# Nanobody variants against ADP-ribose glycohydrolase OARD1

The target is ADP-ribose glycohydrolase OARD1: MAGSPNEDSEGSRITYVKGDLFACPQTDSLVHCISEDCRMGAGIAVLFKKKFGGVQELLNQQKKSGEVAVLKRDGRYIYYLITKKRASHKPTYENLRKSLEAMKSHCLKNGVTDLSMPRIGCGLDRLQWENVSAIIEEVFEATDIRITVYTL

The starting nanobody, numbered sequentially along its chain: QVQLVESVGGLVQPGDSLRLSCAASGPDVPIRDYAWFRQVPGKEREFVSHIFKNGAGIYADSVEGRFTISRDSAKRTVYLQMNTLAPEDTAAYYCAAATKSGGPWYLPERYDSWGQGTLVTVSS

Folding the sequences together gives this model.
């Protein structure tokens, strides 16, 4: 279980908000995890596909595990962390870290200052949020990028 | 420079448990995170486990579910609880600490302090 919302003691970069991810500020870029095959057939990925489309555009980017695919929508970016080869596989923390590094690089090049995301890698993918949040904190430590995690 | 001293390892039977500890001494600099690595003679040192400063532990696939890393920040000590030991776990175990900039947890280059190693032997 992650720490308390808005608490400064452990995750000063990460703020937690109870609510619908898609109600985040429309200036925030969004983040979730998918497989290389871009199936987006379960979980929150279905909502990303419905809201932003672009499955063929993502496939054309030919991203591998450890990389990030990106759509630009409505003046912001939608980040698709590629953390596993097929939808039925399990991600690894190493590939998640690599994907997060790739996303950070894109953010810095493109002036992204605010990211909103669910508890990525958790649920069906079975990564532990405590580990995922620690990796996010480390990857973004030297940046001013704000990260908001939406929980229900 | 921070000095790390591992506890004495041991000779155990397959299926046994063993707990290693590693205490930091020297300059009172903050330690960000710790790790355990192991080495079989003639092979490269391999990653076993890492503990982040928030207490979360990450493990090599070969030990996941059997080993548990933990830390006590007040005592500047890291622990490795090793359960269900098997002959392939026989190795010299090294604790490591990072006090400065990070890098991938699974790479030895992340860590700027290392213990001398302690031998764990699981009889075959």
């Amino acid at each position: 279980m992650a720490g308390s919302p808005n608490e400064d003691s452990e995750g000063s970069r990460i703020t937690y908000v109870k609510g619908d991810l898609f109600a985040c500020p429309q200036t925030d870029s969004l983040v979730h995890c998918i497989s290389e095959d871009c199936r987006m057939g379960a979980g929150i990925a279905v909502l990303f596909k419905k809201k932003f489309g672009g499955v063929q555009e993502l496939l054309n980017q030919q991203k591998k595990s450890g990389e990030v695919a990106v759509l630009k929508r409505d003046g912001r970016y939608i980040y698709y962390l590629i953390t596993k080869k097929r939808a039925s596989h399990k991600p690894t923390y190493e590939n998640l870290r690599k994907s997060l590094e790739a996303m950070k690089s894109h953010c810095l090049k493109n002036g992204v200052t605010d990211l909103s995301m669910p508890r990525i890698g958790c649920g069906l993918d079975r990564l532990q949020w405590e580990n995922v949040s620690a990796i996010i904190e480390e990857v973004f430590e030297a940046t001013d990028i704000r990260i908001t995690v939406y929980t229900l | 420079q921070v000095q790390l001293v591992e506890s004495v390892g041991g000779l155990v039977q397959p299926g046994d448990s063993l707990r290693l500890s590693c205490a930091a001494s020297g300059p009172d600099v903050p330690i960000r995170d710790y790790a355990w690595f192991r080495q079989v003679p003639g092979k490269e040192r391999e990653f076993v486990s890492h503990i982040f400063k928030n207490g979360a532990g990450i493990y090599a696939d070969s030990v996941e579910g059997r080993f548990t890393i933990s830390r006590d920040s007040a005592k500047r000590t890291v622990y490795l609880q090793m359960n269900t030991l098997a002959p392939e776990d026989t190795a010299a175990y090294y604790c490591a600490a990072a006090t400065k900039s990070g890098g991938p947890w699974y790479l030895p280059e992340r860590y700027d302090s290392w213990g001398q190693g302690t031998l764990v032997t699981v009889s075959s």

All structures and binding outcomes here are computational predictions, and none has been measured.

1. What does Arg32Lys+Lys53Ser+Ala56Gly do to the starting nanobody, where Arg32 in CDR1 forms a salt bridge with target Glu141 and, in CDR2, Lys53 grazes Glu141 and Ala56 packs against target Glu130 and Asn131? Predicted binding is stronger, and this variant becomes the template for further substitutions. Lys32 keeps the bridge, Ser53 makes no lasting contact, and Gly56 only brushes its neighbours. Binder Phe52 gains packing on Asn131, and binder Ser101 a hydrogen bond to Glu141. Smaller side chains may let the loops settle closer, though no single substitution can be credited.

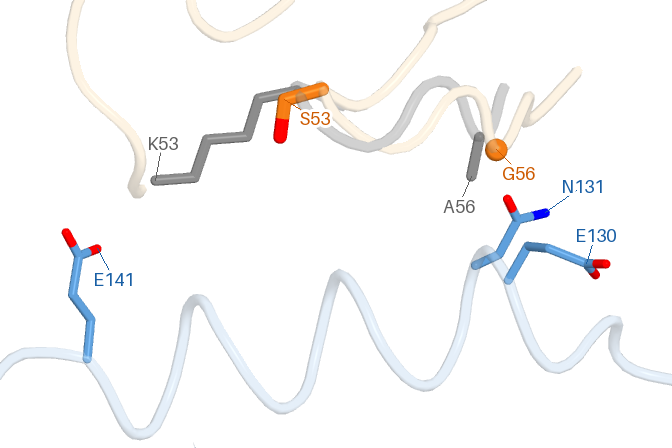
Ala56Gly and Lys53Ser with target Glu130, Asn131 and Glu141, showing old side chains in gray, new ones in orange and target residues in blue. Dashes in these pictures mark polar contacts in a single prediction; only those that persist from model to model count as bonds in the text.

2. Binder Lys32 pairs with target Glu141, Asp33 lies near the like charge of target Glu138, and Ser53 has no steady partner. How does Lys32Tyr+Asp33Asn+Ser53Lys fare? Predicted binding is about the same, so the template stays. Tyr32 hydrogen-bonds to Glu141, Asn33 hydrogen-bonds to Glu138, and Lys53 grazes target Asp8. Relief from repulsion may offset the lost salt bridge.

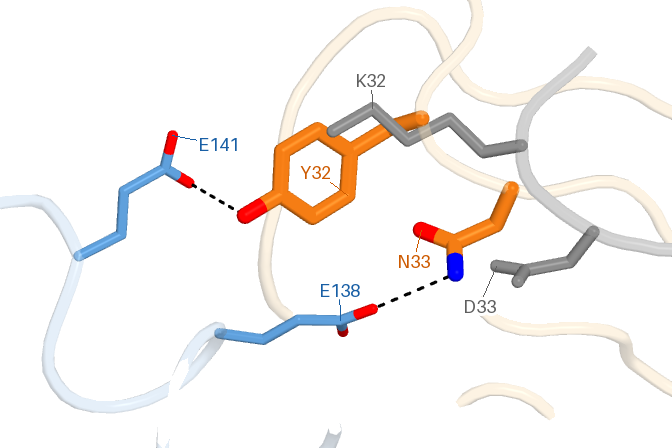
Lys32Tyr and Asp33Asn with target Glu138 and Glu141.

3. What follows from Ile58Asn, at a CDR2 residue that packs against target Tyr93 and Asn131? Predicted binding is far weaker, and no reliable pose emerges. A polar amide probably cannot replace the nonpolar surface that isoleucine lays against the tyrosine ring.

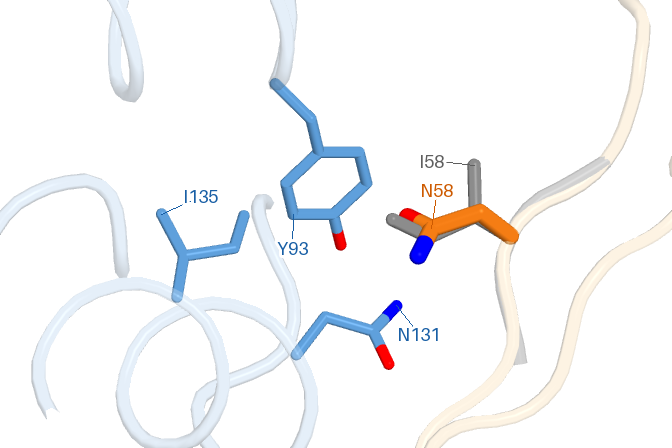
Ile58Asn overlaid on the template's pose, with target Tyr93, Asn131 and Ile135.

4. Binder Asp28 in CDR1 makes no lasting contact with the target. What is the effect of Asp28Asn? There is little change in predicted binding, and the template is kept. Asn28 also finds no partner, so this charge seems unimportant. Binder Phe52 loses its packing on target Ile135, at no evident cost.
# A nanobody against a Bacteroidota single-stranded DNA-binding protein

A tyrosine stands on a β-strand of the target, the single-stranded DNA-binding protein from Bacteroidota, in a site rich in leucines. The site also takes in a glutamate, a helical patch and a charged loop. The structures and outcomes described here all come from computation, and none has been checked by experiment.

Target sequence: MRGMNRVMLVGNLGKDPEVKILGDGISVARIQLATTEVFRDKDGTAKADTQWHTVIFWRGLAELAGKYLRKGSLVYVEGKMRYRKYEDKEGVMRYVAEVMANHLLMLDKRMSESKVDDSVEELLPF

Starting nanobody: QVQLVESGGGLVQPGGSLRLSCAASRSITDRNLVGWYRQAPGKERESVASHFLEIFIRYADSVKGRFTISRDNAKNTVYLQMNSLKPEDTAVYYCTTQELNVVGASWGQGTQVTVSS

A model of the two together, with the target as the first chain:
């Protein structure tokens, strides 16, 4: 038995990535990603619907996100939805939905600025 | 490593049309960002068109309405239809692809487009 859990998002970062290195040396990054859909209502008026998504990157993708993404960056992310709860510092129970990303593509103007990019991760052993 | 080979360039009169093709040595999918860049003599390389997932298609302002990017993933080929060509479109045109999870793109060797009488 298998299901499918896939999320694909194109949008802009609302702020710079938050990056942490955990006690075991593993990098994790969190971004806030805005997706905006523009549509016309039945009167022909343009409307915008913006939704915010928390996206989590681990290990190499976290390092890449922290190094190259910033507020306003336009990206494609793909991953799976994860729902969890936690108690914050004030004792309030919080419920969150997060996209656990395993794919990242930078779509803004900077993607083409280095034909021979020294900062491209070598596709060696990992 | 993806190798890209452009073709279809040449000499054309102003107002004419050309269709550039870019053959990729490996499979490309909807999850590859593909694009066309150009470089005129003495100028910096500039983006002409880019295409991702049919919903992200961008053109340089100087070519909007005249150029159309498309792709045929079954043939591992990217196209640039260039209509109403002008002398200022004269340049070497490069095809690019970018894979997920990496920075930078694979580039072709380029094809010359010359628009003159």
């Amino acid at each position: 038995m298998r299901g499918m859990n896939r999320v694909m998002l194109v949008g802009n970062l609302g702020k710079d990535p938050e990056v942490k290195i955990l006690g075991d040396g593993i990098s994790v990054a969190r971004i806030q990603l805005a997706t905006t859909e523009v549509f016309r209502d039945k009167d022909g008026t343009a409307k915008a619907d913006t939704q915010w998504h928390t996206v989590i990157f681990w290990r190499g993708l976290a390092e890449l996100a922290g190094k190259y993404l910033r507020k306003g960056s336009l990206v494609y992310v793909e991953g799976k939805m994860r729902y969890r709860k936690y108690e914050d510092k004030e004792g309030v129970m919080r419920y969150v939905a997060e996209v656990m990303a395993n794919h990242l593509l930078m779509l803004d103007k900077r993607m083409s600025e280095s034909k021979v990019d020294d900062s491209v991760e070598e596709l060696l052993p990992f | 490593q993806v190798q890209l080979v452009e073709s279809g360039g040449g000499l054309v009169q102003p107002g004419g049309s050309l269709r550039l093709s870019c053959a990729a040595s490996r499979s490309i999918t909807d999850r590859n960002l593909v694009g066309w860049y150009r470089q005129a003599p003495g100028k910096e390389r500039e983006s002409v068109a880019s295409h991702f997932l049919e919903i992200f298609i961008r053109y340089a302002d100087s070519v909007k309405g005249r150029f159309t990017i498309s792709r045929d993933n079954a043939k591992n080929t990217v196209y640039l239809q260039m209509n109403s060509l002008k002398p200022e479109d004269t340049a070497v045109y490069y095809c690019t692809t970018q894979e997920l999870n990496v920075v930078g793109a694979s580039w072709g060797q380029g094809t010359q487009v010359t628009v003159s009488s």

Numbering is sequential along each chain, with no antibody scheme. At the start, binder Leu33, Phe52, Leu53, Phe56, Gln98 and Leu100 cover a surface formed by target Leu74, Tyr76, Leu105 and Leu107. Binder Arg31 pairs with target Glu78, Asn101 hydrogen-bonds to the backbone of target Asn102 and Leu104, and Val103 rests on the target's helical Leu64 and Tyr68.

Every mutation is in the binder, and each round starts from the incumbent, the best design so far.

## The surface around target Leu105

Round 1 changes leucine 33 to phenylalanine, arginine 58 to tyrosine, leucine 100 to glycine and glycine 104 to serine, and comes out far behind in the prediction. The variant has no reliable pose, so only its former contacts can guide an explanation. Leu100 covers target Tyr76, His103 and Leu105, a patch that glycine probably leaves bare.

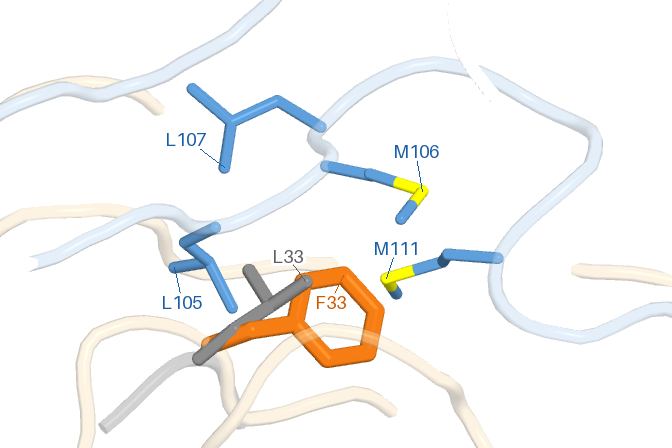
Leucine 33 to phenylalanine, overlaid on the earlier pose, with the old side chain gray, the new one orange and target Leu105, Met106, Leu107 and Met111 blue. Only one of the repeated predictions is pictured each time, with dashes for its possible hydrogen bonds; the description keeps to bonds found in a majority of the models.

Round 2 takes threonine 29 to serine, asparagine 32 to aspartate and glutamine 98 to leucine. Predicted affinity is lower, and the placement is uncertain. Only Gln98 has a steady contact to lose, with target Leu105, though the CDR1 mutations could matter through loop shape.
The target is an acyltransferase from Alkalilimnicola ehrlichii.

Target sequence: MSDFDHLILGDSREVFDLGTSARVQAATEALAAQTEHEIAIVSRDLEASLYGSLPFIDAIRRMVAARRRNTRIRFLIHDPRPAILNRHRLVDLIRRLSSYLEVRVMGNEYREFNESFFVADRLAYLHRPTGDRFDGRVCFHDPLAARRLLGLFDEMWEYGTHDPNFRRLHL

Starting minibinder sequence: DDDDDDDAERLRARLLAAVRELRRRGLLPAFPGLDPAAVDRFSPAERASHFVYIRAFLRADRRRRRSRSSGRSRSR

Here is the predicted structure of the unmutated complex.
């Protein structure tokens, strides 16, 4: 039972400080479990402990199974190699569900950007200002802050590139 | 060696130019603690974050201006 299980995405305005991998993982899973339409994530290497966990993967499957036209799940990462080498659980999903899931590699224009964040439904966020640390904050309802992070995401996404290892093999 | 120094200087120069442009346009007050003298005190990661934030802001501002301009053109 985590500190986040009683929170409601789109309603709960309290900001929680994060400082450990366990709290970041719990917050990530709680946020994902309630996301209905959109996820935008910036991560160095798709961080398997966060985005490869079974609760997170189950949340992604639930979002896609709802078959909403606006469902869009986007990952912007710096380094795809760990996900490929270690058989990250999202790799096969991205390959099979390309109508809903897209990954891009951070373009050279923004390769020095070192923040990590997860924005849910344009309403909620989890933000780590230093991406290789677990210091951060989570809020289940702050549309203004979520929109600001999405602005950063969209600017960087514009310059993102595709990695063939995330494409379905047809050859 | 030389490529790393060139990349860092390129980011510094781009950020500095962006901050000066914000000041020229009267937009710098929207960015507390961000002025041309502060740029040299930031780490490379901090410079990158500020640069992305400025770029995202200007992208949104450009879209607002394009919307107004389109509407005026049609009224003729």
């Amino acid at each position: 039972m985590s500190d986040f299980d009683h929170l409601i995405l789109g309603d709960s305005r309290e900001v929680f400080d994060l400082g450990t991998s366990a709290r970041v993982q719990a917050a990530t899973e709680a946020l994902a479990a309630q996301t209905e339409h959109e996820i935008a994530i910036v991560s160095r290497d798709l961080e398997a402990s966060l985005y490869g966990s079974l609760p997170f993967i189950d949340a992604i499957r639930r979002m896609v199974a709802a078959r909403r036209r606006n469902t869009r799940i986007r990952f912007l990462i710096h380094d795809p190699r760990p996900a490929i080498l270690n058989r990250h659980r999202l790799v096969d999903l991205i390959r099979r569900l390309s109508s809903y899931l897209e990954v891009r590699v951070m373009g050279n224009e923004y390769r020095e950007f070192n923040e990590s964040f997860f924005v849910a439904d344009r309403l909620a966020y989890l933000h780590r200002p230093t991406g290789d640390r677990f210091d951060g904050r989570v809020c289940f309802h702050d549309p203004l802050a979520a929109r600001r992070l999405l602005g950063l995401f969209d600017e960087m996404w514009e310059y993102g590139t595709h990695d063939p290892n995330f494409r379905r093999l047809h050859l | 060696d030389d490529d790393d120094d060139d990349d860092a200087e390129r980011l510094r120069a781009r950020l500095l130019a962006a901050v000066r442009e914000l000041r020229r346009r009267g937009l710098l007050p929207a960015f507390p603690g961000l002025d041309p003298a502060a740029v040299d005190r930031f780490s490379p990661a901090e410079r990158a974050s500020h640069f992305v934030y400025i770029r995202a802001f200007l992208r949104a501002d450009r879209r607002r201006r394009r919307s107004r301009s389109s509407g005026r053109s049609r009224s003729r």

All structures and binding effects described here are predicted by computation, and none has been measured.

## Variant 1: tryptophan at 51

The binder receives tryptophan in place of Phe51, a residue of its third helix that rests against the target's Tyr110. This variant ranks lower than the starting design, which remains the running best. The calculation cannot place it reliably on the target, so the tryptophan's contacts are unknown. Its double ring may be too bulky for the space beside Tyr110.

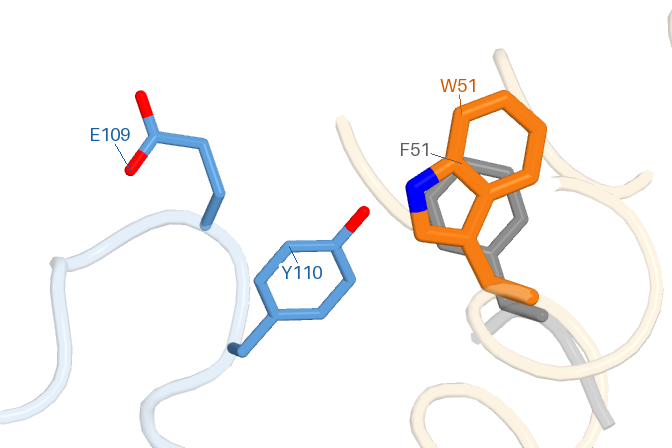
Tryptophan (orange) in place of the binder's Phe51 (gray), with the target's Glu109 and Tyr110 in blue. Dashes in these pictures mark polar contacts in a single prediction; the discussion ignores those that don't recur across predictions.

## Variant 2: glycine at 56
=-=-=-=-=
◆ Problem to work on: Please output the lines above beginning at the line with "3. What follows" and ending after the line with "A model of the", precisely as written and with no pictures.

◆ Output of the task:
3. What follows from Ile58Asn, at a CDR2 residue that packs against target Tyr93 and Asn131? Predicted binding is far weaker, and no reliable pose emerges. A polar amide probably cannot replace the nonpolar surface that isoleucine lays against the tyrosine ring.

Ile58Asn overlaid on the template's pose, with target Tyr93, Asn131 and Ile135.

4. Binder Asp28 in CDR1 makes no lasting contact with the target. What is the effect of Asp28Asn? There is little change in predicted binding, and the template is kept. Asn28 also finds no partner, so this charge seems unimportant. Binder Phe52 loses its packing on target Ile135, at no evident cost.
# A nanobody against a Bacteroidota single-stranded DNA-binding protein

A tyrosine stands on a β-strand of the target, the single-stranded DNA-binding protein from Bacteroidota, in a site rich in leucines. The site also takes in a glutamate, a helical patch and a charged loop. The structures and outcomes described here all come from computation, and none has been checked by experiment.

Target sequence: MRGMNRVMLVGNLGKDPEVKILGDGISVARIQLATTEVFRDKDGTAKADTQWHTVIFWRGLAELAGKYLRKGSLVYVEGKMRYRKYEDKEGVMRYVAEVMANHLLMLDKRMSESKVDDSVEELLPF

Starting nanobody: QVQLVESGGGLVQPGGSLRLSCAASRSITDRNLVGWYRQAPGKERESVASHFLEIFIRYADSVKGRFTISRDNAKNTVYLQMNSLKPEDTAVYYCTTQELNVVGASWGQGTQVTVSS

A model of the two together, with the target as the first chain:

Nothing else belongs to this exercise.